Coding theory is the branch of mathematics and computer science that studies the design of error-detecting and error-correcting codes for the reliable transmission and storage of data. At its core, the field addresses a fundamental problem: how can information be encoded so that errors introduced during transmission through a noisy channel can be detected and corrected by the receiver? The discipline draws on abstract algebra, linear algebra, probability theory, and combinatorics to construct codes with provable guarantees on their error-handling capabilities.
The foundations of coding theory were established by Claude Shannon in his landmark 1948 paper 'A Mathematical Theory of Communication,' which proved that reliable communication is possible over noisy channels as long as the transmission rate stays below the channel capacity. Richard Hamming soon followed with the first practical error-correcting codes in 1950, after growing frustrated with unreliable punch-card readers at Bell Labs. These pioneering works launched decades of research that produced increasingly powerful code families, including Reed-Solomon codes, BCH codes, convolutional codes, turbo codes, and low-density parity-check (LDPC) codes.

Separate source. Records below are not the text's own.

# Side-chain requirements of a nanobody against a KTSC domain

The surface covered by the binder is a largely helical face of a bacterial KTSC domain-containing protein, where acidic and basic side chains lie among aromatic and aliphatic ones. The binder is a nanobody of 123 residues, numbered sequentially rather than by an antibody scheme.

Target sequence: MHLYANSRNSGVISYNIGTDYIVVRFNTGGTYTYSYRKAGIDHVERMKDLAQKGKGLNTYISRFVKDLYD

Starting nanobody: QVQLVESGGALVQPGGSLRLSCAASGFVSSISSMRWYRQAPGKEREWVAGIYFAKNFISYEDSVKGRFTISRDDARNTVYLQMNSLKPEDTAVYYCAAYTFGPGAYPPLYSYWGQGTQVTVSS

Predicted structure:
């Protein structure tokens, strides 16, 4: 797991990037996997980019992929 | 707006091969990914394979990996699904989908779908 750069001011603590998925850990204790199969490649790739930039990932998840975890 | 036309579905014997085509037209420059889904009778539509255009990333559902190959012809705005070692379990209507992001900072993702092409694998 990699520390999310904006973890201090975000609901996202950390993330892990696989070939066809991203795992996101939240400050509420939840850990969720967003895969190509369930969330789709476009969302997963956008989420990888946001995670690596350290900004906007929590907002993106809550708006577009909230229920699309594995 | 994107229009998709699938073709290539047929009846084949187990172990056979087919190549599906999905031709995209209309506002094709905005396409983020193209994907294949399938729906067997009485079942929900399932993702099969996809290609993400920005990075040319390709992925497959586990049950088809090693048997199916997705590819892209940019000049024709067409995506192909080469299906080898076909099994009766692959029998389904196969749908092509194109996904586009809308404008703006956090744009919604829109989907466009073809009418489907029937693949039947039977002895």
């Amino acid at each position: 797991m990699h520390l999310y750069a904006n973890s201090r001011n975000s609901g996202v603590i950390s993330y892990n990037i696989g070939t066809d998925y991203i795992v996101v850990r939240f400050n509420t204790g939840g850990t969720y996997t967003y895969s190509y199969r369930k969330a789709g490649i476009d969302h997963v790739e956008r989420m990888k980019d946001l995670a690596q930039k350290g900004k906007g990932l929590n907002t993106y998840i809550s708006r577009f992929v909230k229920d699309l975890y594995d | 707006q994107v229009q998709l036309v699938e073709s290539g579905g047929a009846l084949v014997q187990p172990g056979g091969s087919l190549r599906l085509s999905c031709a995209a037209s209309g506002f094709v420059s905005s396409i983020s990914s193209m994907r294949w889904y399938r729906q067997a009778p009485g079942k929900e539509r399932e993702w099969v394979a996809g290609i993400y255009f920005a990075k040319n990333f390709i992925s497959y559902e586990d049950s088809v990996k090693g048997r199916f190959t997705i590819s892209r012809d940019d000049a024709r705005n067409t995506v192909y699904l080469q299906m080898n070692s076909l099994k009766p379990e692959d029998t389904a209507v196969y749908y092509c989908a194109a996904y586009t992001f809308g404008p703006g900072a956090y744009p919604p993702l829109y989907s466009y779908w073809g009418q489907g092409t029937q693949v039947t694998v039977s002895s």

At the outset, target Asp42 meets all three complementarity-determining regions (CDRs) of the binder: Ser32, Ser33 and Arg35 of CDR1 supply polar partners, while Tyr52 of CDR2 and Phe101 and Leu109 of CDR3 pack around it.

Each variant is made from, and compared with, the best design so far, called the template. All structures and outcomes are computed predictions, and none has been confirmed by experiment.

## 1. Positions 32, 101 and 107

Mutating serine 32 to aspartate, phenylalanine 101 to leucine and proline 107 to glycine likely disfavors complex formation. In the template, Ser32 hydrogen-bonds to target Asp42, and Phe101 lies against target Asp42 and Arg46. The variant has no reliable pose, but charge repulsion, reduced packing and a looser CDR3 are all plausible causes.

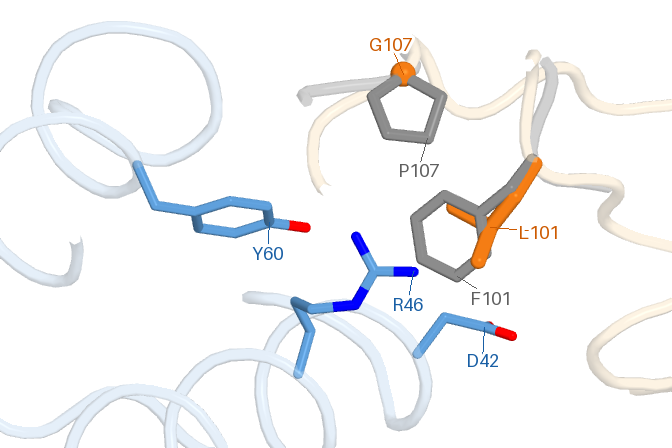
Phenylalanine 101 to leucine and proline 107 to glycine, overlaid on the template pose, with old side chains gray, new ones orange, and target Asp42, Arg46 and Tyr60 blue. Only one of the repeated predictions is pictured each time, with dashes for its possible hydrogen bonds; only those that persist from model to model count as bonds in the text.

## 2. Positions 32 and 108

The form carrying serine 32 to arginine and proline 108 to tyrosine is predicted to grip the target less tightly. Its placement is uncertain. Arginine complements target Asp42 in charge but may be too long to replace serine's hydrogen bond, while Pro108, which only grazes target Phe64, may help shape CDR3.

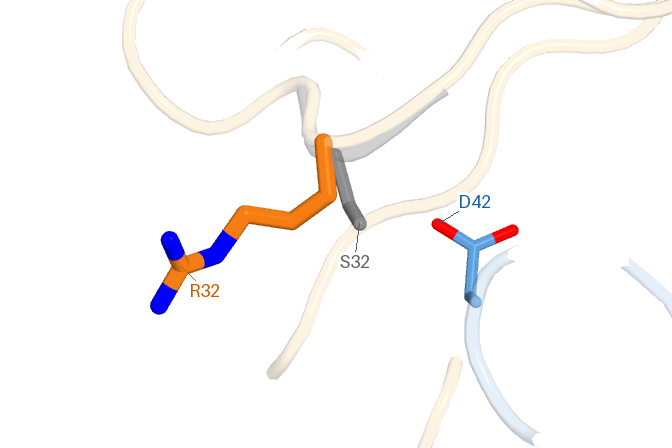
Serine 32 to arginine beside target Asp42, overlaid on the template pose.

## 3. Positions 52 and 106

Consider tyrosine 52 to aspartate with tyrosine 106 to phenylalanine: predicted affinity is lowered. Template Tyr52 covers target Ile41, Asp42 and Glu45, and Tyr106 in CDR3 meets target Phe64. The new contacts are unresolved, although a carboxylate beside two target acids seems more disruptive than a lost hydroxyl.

Today, coding theory is indispensable across modern technology. Reed-Solomon codes protect data on CDs, DVDs, Blu-ray discs, and QR codes. LDPC codes and polar codes underpin 5G wireless standards. Convolutional codes with Viterbi decoding enabled deep-space communication for NASA missions. Beyond classical applications, coding theory now intersects with quantum computing through quantum error-correcting codes, with distributed systems through erasure codes used in cloud storage, and with cryptography through connections between codes and lattice-based encryption schemes.